One common evaluation technique is the “LEAP” method, which is done by:
- listening to the person
- empathizing with the person
- agreeing with the person
- partnering with the person
This method helps open a dialogue between a doctor and the person with anosognosia. This allows the person to develop an awareness of the objective facts of their situation as well as understand that people around them are supportive and understanding.
Another commonly used diagnostic tool is the Scale to Assess Unawareness of Mental Disorder (SUM-D). This test places the idea of “insight” on a spectrum that includes:
- Awareness. Does the person recognize that they have a condition? Do they notice the symptoms of their condition? Do they know that there may be social consequences of their condition?
- Understanding. Does the person realize that they need treatment?
- Attribution. Do they believe that their symptoms result from a mental health condition?
A person’s SUM-D test results may be able to indicate if a person has anosognosia.
The most common conditions associated with anosognosia include:
Anosognosia is most prevalent in schizophrenia. Around 57–98 percent of people with schizophrenia have some form of anosognosia.
Anosognosia is also especially notable in hemiplegia. Someone with this condition may not realize that they have partial or full paralysis on one side of their body. This is true even when they can observe that their limbs don’t move properly.
Seeking treatment from a counselor or psychiatrist soon after diagnosis of a mental health condition can be a huge help to someone experiencing anosognosia. This condition can be frustrating to someone who may have relationship stress with their friends, family, or even co-workers or health complications because they aren’t aware of their condition.
Treatment for anosognosia may vary based on the cause. Common treatments include the following:
Your doctor may recommend medications known as antipsychotics to treat symptoms of conditions like schizophrenia or bipolar disorder. Some examples of antipsychotics that may be used include:
- chlorpromazine (Thorazine)
- loxapine (Loxitane)
- clozapine (Clozaril)
- aripiprazole (Abilify)
Antipsychotics don’t typically work the same way for each person, so your medication will be prescribed based on your symptoms, overall health, and response to the medication. You may even need different types of antipsychotics throughout your life as your cognitive ability changes or your body responds to the medication differently over time.
Motivational enhancement therapy (MET)
MET uses techniques to motivate someone to either alter their self-image to accept that they have a condition or encourage them get treatment for their condition.
MET often consists of helping someone look at their symptoms, behaviors, and relationships objectively. This often leads to a realization that facts point to the existence of a condition.
Here are a few pieces of advice to help you and your loved ones cope with anosognosia:
- Don’t judge. Remember that this is a medical condition, not stubbornness or self-destructive tendencies.

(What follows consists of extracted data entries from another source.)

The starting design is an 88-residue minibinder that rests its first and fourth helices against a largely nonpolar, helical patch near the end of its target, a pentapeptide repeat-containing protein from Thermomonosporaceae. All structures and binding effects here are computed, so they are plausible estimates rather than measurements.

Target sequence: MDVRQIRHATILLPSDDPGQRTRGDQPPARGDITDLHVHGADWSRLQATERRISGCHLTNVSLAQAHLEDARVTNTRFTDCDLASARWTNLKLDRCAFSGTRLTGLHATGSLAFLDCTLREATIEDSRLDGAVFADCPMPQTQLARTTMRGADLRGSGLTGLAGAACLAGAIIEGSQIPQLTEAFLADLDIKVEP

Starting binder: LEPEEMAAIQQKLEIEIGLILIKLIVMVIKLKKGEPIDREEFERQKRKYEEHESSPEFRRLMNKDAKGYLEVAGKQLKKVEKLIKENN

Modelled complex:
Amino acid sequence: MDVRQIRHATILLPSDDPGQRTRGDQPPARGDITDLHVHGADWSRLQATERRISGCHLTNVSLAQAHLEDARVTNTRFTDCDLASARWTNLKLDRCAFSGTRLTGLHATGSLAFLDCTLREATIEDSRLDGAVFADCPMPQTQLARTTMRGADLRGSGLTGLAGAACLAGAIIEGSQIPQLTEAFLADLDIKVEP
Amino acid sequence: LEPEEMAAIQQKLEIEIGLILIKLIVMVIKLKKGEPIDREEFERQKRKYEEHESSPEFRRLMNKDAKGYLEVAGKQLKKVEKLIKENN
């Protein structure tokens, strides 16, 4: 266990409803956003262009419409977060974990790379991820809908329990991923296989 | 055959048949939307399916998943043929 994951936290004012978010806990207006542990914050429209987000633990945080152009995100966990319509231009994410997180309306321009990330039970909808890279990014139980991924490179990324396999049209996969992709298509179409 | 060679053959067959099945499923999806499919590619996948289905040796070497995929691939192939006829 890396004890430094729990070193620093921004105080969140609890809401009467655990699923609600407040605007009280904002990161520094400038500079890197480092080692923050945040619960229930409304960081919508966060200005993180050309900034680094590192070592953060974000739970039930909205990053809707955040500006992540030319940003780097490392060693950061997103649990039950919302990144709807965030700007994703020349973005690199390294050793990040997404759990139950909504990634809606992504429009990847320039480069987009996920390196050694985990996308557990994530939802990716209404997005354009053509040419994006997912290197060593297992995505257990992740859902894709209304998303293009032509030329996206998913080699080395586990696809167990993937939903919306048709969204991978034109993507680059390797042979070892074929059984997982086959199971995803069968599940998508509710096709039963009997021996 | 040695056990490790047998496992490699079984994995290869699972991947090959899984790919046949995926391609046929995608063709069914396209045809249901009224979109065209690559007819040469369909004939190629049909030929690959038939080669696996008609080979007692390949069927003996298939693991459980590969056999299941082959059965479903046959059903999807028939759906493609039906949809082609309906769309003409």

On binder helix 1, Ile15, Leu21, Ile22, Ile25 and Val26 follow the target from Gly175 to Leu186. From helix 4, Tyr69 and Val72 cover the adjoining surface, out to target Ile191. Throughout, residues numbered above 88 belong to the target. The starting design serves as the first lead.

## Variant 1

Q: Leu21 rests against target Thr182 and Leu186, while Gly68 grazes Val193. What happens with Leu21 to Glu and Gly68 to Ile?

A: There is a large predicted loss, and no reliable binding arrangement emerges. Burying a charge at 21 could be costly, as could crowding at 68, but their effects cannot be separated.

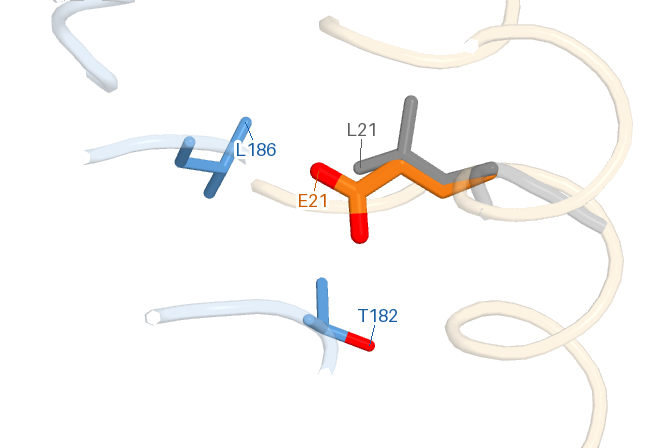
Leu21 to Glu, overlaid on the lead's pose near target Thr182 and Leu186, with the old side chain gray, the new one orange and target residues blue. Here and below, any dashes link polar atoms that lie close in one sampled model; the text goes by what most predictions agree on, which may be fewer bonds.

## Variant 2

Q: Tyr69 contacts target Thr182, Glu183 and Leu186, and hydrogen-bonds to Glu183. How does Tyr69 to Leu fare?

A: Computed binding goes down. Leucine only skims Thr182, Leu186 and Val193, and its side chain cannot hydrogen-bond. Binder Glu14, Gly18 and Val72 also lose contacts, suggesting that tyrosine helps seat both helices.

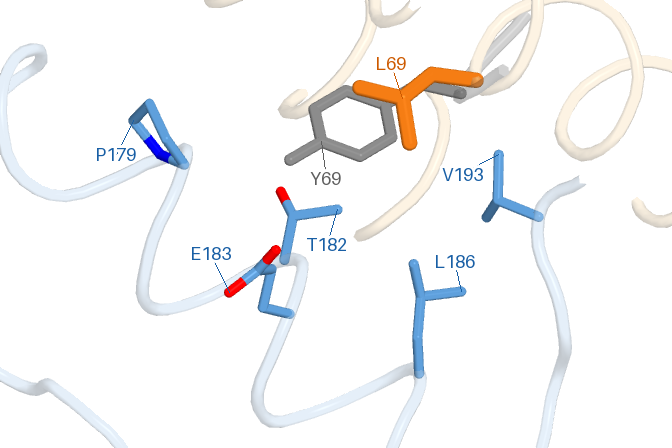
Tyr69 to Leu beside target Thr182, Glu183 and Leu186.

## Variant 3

- Be supportive. Some days may be better than others. Even if someone totally loses their perception of their condition, they’re not doing it on purpose. They need your support to make sure they get treatment and stay consistent with appointments and medications.
- Take notes. Keeping a detailed diary of what the person says and does can help you compile evidence of the condition. This can not only help someone realize that they have anosognosia but also provide your doctor with a basis for a treatment plan.

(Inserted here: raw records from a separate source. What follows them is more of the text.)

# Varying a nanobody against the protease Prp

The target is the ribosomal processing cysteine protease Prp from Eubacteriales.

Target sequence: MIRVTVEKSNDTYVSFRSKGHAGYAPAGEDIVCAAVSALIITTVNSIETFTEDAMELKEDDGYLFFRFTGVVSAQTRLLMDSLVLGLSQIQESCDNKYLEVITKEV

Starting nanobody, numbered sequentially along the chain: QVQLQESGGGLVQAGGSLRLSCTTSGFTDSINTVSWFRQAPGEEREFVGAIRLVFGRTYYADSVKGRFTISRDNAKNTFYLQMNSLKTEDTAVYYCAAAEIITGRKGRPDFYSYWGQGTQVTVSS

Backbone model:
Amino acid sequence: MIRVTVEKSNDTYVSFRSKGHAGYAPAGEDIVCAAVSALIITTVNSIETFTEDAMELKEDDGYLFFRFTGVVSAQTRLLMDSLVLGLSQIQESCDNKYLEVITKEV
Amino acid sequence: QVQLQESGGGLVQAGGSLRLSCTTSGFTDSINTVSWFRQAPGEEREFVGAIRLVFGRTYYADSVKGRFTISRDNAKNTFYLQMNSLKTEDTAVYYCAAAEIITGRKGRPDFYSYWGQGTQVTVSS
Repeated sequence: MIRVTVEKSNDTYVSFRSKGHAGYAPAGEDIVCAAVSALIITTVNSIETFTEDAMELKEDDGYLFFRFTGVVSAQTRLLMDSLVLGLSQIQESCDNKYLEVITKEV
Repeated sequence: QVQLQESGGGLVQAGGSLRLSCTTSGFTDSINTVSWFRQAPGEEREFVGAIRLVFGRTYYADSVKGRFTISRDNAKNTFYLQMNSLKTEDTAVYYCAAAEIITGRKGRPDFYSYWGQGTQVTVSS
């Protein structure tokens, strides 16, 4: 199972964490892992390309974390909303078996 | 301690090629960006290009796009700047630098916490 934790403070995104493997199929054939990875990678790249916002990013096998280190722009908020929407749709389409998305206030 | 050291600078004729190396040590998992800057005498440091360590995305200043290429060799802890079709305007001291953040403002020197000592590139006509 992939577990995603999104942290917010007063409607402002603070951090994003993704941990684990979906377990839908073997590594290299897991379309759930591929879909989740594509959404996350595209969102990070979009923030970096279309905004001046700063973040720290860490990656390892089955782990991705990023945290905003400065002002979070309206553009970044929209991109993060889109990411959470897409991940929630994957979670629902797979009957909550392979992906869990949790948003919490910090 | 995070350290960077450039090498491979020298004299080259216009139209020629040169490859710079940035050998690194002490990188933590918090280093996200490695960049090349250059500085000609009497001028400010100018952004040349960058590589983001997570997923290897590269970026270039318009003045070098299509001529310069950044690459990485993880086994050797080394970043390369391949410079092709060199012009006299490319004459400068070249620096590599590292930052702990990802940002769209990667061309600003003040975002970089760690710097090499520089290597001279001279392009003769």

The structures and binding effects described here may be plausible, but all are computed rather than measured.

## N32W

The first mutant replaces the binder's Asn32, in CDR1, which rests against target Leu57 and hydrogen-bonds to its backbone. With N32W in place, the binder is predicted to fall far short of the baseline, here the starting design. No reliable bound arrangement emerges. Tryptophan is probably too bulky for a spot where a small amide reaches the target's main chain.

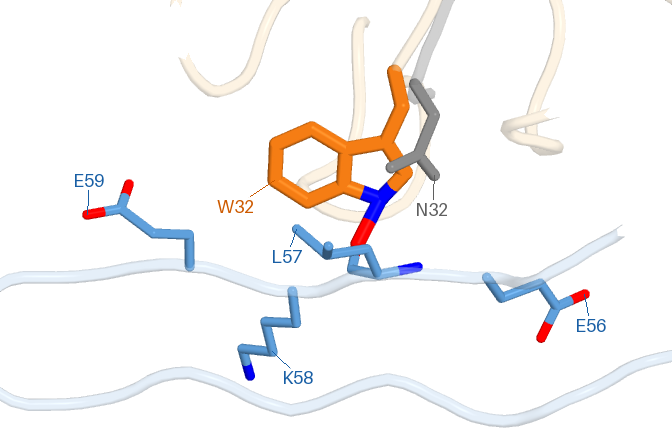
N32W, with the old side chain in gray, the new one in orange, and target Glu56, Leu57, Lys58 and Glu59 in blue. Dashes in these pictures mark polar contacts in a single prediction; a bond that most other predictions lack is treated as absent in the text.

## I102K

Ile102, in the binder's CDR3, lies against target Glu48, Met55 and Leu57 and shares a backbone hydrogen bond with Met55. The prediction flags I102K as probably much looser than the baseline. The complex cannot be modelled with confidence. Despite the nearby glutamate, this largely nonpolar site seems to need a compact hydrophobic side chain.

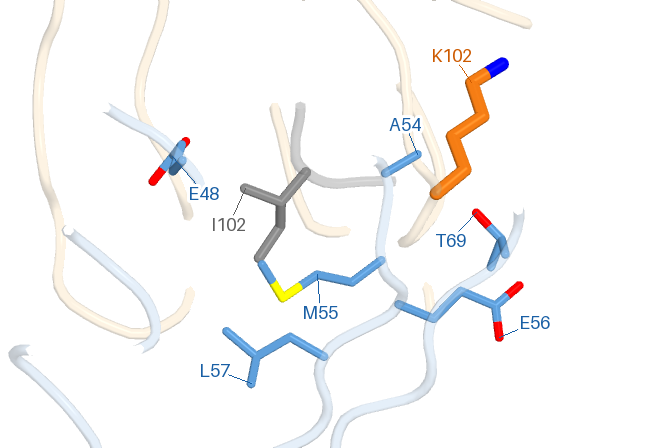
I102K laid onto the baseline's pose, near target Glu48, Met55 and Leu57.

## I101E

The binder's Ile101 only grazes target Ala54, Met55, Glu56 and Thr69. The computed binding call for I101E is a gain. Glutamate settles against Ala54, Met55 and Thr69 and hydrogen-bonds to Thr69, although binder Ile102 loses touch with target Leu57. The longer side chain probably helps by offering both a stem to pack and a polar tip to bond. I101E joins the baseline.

The outlook for conditions associated with anosognosia, such as schizophrenia, may be helpful early on in treatment, but this is not always the case, and there is no cure for this condition.
Behavioral therapy like the MET technique can increase quality of life significantly by helping people with anosognosia look at their symptoms from an objective standpoint. This can lead to changes in perception and behavior and ensure they follow the treatment plan for their underlying condition.